Devon mengerucutkan bibirnya dan menjawab pelan, "Takut nilainya pas-pasan..."

"Aish.." Noval menghela napas kesal. "Takut mulu lo, kapan beraninya? Cuman liat nilai aja kok, gak yang kenapa-napa juga! Mikir lo gausah kejauhan gitu lah, kasian otaknya!"

Yasa yang ada di samping Noval meremas tangan pacarnya itu, menahan agar Noval tidak sampai keterlaluan. Yasa tahu, meski nada Noval terdengar sarkas, dia hanya tidak suka melihat Devon yang terus murung.

"Ish, bukan gitu," Devon menatap ke arah lantai dengan raut wajah khawatir. "Gua cuma takut nilainya gak bagus, nanti yang ngajarin gua bisa kecewa," gumamnya, teringat Rafael yang selalu sabar menjawab panggilan teleponnya dan meluangkan waktu untuk menjelaskan materi yang sulit dia pahami.

Seketika suara lembut terdengar, "Kenapa sedih gini, sayang?"

"Arson!?" Devon reflek langsung menegakkan tubuh, kaget ketika tiba-tiba Arson duduk di sebelahnya. "Ish, ngagetin aja," keluhnya.

Arson hanya terkekeh mendapati ekspresi kaget yang lucu menurutnya. "Sayangku kenapa?" tanyanya lagi dengan nada lembut, kali ini lebih seperti bisikan pelan.

Tanpa banyak kata, Devon menyodorkan kertas ujiannya kepada Arson. "Tolong liat nilainya Devon, ya," pintanya.

Arson mengernyitkan dahi bingung, "Hm?
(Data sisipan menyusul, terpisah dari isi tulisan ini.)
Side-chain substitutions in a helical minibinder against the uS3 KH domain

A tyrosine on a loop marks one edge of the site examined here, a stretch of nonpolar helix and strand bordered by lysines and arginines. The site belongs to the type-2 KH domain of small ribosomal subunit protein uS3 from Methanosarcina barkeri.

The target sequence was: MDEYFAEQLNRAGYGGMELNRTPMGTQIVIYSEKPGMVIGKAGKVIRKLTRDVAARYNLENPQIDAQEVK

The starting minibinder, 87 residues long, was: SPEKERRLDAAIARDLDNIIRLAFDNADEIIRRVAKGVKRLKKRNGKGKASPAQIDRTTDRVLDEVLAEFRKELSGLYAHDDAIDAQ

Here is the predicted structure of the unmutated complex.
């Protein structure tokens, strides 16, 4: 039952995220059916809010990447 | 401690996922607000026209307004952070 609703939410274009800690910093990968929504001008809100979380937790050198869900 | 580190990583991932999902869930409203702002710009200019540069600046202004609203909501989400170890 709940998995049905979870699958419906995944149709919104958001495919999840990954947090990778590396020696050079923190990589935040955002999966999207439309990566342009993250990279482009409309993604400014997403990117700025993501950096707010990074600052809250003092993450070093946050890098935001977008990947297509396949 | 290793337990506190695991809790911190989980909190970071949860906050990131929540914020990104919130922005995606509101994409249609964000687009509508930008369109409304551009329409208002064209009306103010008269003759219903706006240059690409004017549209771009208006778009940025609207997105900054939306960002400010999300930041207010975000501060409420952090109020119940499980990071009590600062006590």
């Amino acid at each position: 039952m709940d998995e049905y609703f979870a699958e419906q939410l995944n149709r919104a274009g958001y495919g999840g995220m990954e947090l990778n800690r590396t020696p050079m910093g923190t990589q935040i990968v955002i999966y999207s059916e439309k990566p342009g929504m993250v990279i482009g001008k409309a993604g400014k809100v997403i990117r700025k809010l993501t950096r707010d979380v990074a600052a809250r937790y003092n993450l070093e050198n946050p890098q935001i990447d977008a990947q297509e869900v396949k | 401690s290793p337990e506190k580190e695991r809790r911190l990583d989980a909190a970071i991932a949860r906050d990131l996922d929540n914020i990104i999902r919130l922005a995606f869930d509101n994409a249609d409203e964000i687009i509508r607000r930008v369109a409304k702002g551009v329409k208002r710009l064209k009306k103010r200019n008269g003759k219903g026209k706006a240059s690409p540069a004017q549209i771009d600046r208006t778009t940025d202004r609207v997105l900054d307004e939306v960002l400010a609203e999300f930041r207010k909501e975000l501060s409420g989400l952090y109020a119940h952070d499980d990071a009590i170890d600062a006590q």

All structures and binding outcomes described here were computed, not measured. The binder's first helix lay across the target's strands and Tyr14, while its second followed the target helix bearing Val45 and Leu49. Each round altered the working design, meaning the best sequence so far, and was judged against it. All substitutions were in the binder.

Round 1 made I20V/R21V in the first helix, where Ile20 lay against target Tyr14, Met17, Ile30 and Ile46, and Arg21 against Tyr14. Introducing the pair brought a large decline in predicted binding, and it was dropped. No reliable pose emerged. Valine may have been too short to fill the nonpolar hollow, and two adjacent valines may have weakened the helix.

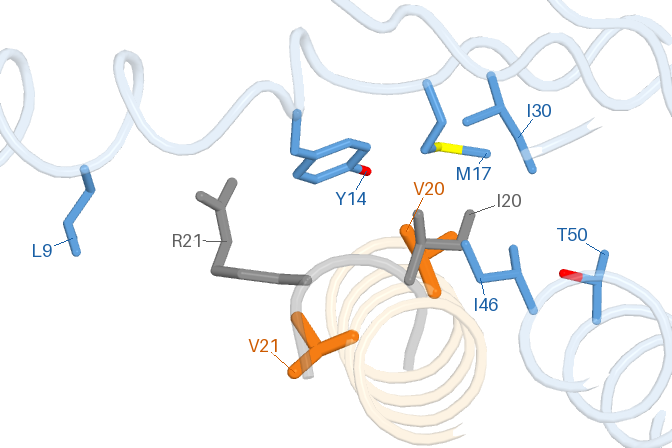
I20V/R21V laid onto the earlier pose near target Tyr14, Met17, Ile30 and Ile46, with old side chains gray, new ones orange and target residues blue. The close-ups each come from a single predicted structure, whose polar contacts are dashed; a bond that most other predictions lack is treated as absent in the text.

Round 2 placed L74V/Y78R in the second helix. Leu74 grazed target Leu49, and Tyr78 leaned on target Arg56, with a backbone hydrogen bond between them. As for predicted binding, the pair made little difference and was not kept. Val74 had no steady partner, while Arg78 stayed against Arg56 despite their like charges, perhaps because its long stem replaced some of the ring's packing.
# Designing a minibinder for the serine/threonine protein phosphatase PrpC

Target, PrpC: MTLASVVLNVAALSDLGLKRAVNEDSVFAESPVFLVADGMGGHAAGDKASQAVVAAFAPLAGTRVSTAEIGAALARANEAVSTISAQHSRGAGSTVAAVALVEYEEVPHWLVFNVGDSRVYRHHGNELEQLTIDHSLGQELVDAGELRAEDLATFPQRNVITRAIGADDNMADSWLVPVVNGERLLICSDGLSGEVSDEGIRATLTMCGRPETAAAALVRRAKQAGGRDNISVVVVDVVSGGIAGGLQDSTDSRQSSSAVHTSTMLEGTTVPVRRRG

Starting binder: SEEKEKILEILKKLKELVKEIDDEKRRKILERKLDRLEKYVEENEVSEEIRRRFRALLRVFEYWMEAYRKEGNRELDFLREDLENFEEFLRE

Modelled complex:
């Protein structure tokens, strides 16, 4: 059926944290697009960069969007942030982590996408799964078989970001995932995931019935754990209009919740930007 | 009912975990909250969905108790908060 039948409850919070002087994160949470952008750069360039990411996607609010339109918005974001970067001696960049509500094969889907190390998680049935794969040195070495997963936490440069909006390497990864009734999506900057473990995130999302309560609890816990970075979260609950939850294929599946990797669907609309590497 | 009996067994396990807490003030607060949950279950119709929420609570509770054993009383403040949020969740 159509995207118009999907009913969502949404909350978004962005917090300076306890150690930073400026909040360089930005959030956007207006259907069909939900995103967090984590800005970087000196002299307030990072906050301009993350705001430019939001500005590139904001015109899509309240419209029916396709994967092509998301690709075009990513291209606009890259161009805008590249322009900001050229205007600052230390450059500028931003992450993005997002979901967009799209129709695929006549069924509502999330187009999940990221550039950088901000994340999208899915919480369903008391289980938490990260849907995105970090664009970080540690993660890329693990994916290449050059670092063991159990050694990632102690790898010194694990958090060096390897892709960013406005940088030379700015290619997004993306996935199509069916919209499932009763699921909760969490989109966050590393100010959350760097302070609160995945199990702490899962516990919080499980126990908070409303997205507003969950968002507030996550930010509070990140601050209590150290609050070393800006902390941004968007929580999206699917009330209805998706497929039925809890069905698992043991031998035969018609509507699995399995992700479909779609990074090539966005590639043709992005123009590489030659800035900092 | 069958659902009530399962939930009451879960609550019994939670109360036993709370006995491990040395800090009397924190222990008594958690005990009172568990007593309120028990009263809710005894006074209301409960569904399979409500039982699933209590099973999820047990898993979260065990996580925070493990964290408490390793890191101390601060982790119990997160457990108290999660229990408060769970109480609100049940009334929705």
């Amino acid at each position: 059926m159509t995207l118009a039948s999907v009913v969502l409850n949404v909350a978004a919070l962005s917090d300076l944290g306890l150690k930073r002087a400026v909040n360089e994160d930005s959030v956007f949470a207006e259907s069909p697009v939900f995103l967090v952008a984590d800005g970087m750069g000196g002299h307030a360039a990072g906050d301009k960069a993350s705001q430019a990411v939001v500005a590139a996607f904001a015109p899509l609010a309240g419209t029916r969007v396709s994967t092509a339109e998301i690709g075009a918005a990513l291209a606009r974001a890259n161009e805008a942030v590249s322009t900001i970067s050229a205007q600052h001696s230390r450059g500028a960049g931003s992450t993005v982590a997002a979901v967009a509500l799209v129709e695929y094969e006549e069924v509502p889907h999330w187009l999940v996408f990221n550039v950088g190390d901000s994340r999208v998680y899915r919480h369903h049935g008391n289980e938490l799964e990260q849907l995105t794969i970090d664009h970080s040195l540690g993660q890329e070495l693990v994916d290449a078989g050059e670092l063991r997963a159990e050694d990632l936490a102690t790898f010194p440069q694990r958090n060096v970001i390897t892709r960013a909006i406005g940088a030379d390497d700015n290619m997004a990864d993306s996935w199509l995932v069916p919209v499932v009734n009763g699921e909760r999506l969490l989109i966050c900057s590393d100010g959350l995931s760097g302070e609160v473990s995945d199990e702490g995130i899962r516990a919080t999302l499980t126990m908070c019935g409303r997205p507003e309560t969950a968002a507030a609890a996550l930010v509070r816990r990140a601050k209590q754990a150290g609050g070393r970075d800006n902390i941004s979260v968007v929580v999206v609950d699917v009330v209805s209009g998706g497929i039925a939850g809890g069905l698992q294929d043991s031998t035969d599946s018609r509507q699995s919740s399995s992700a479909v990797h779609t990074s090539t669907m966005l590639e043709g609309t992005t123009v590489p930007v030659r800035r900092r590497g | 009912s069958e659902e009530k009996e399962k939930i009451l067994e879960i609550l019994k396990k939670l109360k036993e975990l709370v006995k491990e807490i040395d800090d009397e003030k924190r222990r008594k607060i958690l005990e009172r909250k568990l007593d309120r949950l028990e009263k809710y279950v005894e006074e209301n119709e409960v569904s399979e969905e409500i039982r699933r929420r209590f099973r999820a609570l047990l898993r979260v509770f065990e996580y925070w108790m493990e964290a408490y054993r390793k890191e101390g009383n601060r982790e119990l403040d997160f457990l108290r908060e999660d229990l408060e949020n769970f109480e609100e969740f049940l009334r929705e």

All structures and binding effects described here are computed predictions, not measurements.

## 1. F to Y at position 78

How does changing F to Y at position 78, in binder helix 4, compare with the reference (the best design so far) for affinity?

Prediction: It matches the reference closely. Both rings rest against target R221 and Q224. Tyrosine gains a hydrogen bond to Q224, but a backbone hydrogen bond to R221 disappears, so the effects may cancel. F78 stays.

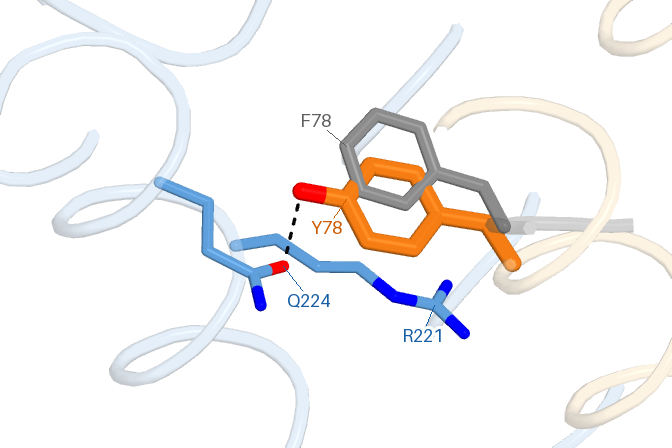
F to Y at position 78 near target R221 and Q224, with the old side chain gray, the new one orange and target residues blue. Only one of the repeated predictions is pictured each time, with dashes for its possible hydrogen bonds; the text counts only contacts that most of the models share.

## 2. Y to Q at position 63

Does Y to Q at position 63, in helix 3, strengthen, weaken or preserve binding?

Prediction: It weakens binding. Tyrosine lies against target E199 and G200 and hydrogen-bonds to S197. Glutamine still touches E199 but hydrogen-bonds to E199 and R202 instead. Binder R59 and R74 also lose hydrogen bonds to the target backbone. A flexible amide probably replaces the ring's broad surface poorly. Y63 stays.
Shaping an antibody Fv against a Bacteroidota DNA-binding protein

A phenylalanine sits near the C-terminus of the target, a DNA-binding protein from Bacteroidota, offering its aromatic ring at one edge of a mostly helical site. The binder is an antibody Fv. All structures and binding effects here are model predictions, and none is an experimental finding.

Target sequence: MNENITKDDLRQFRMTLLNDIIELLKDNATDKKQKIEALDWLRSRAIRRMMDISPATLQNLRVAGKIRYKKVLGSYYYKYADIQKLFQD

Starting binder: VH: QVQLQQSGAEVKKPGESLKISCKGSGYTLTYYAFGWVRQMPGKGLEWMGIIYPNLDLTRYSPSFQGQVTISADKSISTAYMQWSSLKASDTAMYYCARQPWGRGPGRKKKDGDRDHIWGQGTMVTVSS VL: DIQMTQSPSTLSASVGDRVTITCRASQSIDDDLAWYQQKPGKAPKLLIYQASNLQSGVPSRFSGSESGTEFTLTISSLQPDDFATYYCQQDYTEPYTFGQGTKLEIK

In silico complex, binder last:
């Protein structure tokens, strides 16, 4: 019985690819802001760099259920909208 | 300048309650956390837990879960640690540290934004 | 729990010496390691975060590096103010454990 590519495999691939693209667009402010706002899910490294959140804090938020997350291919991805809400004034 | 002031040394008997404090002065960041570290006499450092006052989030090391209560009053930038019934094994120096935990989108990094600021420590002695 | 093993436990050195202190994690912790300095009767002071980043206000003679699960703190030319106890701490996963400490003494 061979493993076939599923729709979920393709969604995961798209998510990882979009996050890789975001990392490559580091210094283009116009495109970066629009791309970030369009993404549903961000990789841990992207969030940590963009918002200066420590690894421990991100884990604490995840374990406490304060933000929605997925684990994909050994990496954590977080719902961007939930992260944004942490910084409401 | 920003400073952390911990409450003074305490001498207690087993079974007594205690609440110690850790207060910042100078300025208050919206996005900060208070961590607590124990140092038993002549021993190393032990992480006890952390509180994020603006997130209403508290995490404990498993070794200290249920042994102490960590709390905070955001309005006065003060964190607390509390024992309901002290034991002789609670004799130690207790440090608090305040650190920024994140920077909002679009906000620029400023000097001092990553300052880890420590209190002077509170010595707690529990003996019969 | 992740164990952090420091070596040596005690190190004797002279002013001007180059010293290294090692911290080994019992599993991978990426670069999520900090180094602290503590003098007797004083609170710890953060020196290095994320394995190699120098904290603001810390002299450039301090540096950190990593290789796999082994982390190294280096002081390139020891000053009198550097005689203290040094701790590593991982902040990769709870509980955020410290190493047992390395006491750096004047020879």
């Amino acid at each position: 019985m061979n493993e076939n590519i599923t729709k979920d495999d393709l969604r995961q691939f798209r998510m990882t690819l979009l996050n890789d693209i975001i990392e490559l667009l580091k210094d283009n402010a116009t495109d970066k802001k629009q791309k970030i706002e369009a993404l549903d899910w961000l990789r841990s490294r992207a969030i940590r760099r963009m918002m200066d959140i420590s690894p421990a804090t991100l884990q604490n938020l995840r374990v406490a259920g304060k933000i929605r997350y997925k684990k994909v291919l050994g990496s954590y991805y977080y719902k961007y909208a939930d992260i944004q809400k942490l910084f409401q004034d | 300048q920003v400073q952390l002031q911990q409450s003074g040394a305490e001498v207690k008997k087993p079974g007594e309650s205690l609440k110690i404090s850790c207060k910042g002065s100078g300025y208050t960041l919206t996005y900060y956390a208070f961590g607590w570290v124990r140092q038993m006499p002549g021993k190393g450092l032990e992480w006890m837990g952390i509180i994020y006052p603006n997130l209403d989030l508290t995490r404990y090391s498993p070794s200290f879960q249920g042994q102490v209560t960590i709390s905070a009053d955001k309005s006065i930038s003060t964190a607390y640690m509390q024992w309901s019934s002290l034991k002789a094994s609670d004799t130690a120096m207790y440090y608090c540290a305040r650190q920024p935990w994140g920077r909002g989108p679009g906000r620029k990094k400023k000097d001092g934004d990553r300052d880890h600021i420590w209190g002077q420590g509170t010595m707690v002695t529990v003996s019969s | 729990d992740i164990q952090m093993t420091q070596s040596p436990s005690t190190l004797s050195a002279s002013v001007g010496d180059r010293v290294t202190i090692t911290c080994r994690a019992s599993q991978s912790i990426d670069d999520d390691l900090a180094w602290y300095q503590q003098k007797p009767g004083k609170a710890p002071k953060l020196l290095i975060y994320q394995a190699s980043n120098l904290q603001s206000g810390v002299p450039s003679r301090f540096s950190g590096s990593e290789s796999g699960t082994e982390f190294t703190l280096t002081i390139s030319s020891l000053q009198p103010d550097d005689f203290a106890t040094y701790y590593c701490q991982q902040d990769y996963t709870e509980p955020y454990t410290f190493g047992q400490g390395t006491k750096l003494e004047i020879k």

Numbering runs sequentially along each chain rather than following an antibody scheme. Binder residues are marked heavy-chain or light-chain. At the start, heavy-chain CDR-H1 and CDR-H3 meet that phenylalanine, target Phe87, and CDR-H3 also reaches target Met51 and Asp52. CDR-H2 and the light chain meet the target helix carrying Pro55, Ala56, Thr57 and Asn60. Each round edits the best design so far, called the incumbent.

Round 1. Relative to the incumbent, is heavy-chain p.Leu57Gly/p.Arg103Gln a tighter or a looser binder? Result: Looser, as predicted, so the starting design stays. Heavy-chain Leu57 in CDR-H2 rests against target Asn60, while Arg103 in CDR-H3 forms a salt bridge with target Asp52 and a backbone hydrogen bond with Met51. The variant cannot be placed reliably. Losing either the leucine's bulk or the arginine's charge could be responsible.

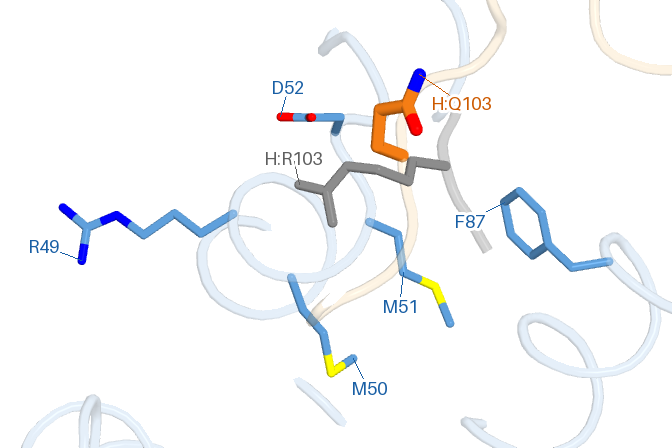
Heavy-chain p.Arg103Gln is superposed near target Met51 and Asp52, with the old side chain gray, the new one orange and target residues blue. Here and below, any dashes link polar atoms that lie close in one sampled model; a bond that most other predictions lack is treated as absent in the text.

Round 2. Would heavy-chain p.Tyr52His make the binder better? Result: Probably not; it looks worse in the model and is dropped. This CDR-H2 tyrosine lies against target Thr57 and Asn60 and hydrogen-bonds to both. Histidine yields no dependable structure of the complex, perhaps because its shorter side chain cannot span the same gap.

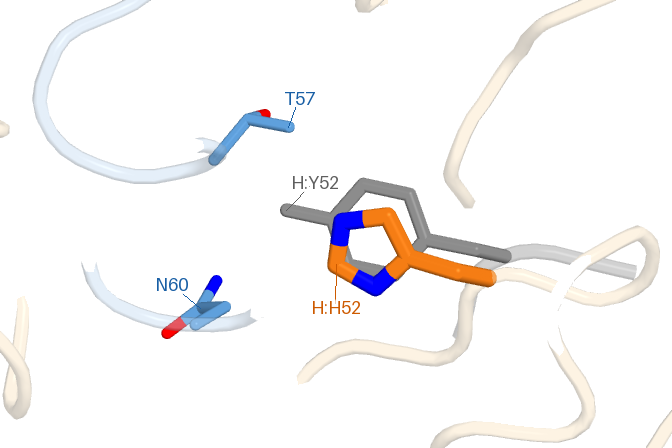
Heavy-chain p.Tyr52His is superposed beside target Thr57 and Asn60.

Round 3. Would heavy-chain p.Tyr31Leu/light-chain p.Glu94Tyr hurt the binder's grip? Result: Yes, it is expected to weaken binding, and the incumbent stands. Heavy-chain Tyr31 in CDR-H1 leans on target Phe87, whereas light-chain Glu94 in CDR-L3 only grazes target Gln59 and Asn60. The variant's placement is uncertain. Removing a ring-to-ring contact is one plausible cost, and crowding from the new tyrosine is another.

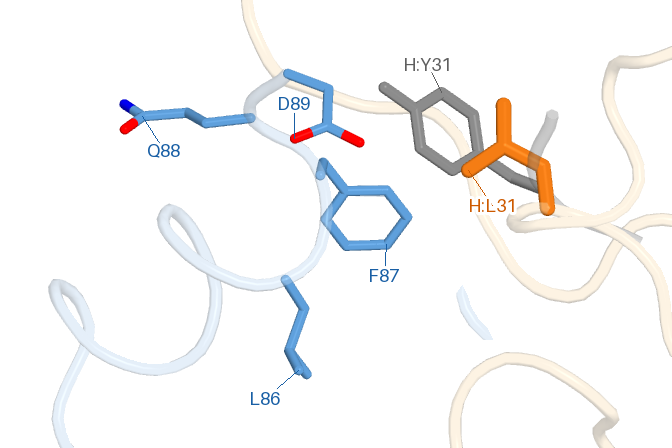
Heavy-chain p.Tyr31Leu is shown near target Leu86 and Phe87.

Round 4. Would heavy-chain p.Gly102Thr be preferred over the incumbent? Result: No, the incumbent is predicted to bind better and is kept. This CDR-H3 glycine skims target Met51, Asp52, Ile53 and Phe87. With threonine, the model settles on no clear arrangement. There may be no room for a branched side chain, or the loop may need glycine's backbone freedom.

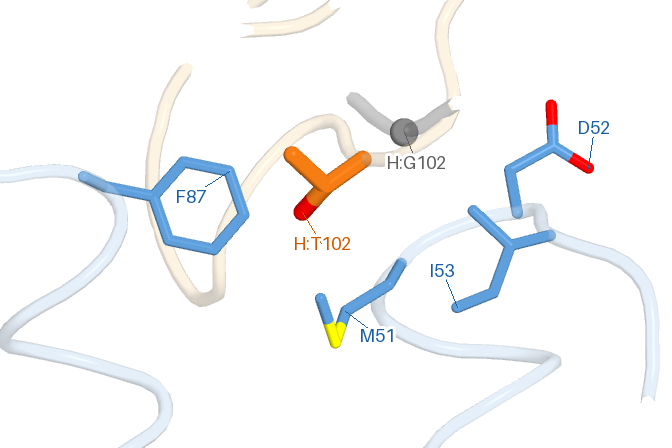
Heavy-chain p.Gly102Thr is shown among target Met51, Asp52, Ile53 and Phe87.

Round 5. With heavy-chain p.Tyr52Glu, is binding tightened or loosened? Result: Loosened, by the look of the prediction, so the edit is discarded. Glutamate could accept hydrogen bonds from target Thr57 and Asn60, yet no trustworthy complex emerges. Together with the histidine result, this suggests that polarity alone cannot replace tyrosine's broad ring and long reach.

Emang kamu belum liat?" Devon menggeleng atas pertanyaan yang Arson lontarkan. "Kenapa?" tanyanya lagi.

"Takut..." jawab Devon pendek.

Alis Arson semakin mengerut bingung, tapi dia tidak mau banyak bertanya, mencoba untuk mengerti ketakutan yang Devon rasakan. "Yaudah ayo kita liat" katanya, sedikit membuka lipatan kertas itu.

"Sebentar!" cegah Devon membuat pergerakan Arson terhenti.

Tiga orang yang ada di meja itu memusatkan atensi mereka pada Devon yang bangkit dari duduknya dan beralih ke sisi meja yang lain, duduk di antara Yasa dan Noval. Keduanya menatap heran pada Devon yang memegang erat lengan mereka berdua, dengan mata terpejam dan menutupi telinganya dengan kedua tangan, seolah-olah tidak ingin mengetahui apapun.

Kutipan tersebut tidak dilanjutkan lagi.